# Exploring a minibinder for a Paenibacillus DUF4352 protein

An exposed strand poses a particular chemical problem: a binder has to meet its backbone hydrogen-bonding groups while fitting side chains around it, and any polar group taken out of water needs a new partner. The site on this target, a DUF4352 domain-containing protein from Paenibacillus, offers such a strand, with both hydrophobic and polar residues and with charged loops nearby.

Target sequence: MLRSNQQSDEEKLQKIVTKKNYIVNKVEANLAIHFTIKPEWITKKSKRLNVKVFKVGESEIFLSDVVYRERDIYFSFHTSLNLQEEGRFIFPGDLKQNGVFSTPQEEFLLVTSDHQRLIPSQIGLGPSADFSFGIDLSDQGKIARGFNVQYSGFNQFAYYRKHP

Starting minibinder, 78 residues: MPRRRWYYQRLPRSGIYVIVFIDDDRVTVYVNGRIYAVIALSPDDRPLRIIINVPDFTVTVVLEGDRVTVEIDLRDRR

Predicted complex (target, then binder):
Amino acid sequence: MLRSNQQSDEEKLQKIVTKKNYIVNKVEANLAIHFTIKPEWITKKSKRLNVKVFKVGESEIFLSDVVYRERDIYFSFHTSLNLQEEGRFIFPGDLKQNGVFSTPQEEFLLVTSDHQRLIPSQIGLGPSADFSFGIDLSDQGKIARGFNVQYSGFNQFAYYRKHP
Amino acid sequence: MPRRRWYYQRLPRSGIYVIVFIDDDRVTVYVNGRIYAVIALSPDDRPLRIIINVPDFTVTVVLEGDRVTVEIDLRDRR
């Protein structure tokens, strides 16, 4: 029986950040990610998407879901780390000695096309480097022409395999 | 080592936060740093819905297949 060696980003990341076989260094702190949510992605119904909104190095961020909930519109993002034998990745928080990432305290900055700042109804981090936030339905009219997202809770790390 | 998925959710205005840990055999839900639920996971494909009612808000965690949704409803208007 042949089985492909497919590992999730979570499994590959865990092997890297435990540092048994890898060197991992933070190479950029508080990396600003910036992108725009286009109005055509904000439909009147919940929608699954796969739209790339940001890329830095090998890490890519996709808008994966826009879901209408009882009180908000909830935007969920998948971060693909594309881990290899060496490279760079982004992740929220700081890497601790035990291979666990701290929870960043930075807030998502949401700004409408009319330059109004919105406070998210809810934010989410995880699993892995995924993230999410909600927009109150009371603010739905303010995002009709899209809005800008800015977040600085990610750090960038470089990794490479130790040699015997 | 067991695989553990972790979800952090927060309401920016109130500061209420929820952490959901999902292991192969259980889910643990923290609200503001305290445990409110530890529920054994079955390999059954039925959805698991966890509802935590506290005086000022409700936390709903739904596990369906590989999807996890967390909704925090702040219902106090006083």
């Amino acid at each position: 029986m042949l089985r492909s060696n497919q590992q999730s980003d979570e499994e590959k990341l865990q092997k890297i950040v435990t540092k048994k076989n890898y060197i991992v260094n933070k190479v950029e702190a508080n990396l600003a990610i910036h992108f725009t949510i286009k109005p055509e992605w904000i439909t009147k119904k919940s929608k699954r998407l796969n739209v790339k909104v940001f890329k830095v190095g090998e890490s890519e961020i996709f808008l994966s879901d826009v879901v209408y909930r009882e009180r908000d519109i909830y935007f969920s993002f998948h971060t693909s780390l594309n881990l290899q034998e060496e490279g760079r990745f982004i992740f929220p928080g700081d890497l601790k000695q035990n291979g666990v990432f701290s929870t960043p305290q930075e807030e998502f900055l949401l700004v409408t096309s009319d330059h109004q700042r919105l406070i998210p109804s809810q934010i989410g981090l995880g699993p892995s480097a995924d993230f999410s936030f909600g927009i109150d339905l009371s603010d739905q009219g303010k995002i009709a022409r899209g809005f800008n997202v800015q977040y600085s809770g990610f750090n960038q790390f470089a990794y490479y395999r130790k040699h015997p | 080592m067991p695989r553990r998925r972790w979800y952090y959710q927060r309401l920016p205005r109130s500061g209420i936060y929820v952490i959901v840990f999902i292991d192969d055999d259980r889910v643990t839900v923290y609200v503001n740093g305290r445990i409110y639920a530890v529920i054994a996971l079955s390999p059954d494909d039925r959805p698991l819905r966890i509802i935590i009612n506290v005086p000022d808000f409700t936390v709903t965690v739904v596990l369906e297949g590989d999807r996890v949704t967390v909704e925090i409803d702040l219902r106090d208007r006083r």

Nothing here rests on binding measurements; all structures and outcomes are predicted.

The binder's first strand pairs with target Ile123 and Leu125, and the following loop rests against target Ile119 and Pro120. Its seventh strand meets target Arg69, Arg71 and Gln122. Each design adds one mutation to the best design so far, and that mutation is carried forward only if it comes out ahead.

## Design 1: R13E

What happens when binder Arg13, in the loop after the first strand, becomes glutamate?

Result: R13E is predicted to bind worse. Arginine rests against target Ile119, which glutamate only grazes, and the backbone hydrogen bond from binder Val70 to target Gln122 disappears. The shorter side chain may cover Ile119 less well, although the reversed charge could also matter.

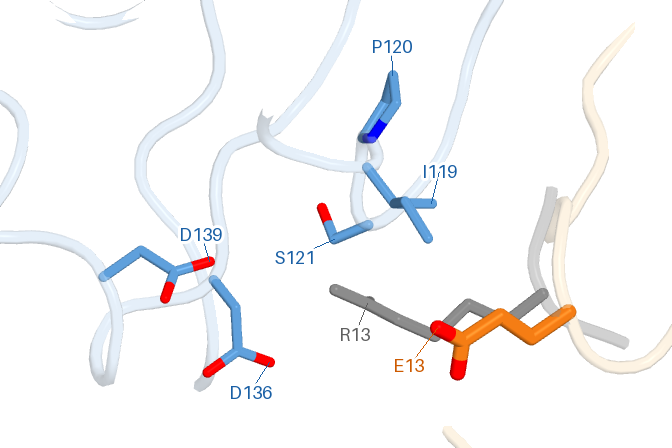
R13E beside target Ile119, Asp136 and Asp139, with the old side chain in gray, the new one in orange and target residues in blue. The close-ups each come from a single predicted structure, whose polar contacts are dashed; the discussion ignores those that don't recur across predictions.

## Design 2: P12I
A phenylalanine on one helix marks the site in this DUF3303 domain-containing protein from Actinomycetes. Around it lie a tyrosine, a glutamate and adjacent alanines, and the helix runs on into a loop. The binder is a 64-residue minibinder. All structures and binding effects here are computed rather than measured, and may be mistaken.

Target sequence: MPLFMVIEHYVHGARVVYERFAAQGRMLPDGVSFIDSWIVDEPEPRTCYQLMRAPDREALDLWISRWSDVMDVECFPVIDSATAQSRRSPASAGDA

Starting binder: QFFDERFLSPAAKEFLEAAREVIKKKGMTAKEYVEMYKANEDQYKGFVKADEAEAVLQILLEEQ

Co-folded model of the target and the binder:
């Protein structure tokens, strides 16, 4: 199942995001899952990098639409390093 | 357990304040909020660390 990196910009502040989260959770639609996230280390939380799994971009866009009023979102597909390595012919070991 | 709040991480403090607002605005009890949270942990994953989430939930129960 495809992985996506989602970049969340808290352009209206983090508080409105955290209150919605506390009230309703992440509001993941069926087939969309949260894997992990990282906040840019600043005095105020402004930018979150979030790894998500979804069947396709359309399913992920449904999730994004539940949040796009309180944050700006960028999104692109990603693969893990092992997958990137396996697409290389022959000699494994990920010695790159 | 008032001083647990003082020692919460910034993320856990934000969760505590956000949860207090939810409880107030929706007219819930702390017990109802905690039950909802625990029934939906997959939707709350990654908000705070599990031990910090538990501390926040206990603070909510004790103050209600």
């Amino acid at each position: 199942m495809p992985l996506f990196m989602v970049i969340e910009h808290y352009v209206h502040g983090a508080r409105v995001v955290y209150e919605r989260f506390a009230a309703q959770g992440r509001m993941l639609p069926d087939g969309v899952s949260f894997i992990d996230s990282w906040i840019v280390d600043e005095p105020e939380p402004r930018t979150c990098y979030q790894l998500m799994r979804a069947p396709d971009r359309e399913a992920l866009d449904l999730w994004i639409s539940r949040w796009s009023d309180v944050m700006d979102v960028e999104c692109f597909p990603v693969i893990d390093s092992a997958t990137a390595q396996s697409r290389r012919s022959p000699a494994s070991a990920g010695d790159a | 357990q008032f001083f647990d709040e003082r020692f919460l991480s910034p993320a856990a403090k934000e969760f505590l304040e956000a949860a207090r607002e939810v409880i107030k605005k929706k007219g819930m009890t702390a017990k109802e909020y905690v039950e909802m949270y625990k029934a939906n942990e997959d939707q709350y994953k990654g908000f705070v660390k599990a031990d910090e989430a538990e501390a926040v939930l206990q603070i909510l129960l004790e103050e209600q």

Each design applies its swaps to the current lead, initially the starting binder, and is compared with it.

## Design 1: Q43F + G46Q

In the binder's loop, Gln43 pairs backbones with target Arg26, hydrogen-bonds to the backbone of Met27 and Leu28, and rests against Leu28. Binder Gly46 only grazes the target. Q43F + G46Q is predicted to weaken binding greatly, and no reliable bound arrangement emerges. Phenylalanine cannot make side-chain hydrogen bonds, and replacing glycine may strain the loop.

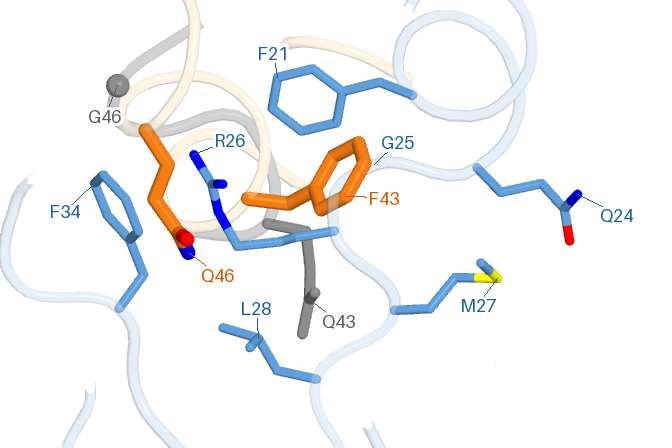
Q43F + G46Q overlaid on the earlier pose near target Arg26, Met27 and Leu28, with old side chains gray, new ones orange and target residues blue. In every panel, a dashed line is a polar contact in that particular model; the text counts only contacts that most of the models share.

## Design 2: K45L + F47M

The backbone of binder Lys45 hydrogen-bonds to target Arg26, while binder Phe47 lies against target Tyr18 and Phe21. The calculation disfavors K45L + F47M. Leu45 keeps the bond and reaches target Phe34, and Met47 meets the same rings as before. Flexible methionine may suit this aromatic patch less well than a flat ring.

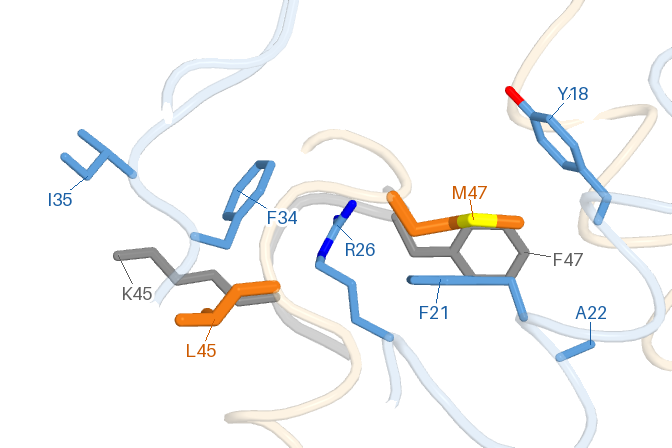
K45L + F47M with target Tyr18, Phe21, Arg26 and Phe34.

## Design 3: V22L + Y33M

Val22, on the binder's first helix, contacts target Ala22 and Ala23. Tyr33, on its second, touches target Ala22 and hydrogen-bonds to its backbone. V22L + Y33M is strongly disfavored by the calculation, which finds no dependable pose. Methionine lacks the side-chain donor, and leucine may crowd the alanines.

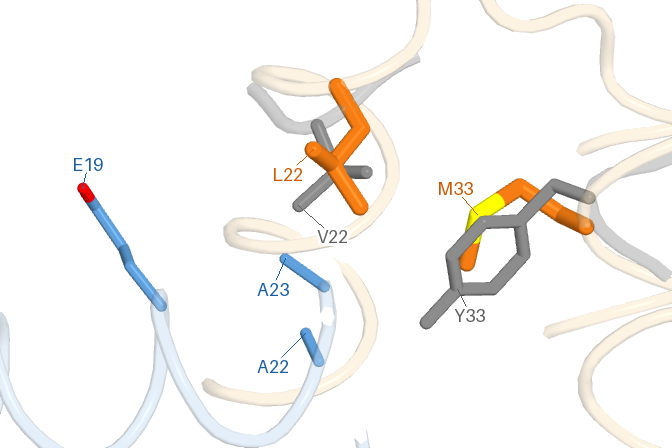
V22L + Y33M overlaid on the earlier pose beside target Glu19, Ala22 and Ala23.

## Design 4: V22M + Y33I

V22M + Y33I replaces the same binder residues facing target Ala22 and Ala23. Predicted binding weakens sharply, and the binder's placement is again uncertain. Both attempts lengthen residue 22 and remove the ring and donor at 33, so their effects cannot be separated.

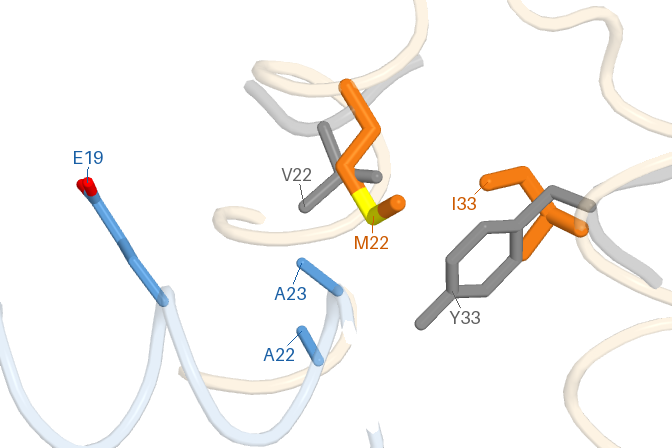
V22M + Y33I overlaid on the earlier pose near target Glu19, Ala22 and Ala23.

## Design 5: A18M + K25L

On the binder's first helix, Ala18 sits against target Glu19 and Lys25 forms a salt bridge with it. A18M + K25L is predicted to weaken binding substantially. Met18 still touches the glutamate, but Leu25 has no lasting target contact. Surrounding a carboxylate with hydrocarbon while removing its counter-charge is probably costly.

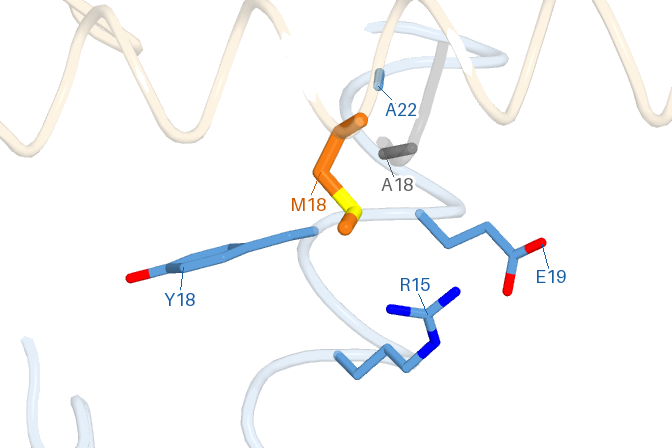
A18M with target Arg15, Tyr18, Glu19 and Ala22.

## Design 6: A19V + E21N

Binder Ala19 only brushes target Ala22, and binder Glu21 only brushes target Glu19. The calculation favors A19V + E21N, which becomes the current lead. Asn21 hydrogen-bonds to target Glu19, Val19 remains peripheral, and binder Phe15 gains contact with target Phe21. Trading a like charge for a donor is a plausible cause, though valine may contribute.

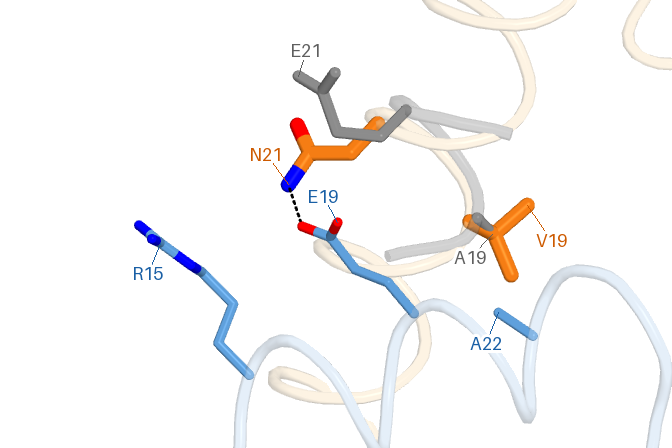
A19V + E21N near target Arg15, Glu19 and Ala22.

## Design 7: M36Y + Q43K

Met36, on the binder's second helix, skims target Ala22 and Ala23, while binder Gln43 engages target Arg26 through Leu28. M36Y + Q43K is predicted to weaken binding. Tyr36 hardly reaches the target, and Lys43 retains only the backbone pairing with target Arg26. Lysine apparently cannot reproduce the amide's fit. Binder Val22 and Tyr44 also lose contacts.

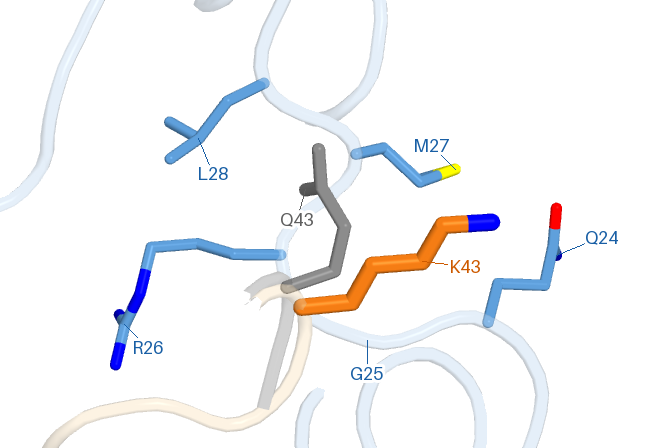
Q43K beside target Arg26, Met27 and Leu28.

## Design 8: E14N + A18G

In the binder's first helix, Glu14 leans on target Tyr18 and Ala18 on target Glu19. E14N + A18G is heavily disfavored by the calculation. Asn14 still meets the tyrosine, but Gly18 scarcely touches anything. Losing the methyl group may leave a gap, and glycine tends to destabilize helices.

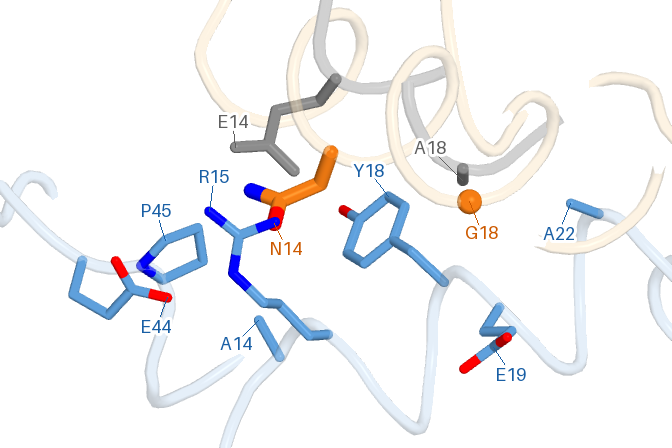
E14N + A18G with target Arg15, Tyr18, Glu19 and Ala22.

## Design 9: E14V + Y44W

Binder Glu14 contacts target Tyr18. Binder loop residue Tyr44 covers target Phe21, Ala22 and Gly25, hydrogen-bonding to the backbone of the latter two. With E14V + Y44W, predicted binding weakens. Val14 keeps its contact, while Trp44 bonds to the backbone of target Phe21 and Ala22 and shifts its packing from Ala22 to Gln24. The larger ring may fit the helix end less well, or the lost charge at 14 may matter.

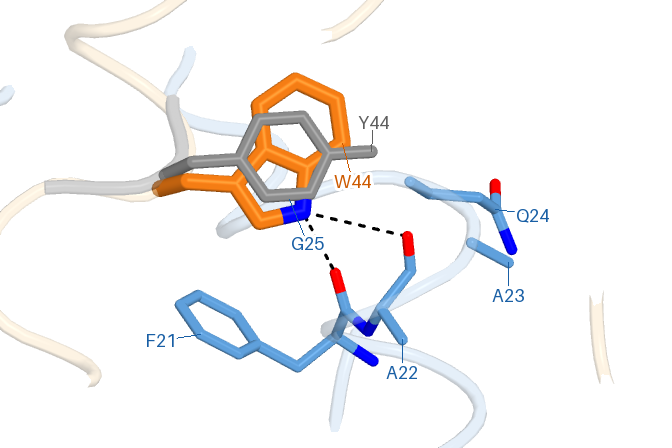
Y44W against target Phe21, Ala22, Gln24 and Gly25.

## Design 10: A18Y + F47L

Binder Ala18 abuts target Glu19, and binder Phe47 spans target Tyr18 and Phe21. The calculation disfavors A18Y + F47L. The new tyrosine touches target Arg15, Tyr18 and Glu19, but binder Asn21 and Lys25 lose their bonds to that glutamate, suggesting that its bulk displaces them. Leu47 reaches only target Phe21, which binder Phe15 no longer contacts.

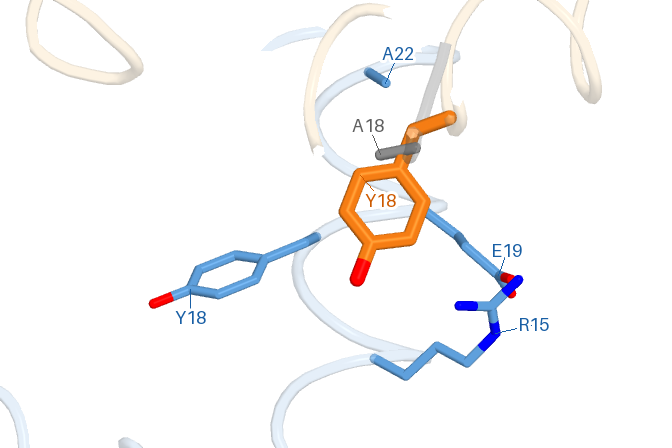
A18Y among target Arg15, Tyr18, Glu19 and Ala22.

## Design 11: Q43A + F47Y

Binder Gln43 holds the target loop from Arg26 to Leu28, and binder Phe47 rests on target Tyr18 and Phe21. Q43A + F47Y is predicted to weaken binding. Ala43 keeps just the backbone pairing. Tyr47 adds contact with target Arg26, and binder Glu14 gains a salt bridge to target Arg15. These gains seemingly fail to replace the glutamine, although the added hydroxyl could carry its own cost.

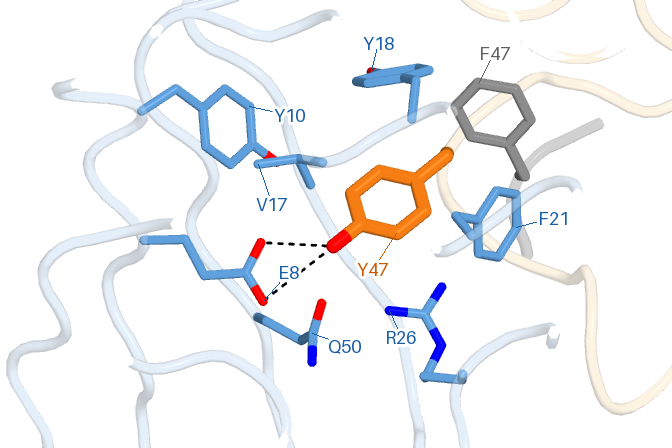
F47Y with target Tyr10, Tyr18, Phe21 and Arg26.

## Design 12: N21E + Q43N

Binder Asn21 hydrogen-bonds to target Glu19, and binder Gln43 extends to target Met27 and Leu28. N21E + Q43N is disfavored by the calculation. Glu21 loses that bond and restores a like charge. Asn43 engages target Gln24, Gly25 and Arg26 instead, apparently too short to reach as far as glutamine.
============
EXERCISE :: Search the records for the string "orange" and return every line in which it occurs.

REPLY ::
R13E beside target Ile119, Asp136 and Asp139, with the old side chain in gray, the new one in orange and target residues in blue. The close-ups each come from a single predicted structure, whose polar contacts are dashed; the discussion ignores those that don't recur across predictions.
Q43F + G46Q overlaid on the earlier pose near target Arg26, Met27 and Leu28, with old side chains gray, new ones orange and target residues blue. In every panel, a dashed line is a polar contact in that particular model; the text counts only contacts that most of the models share.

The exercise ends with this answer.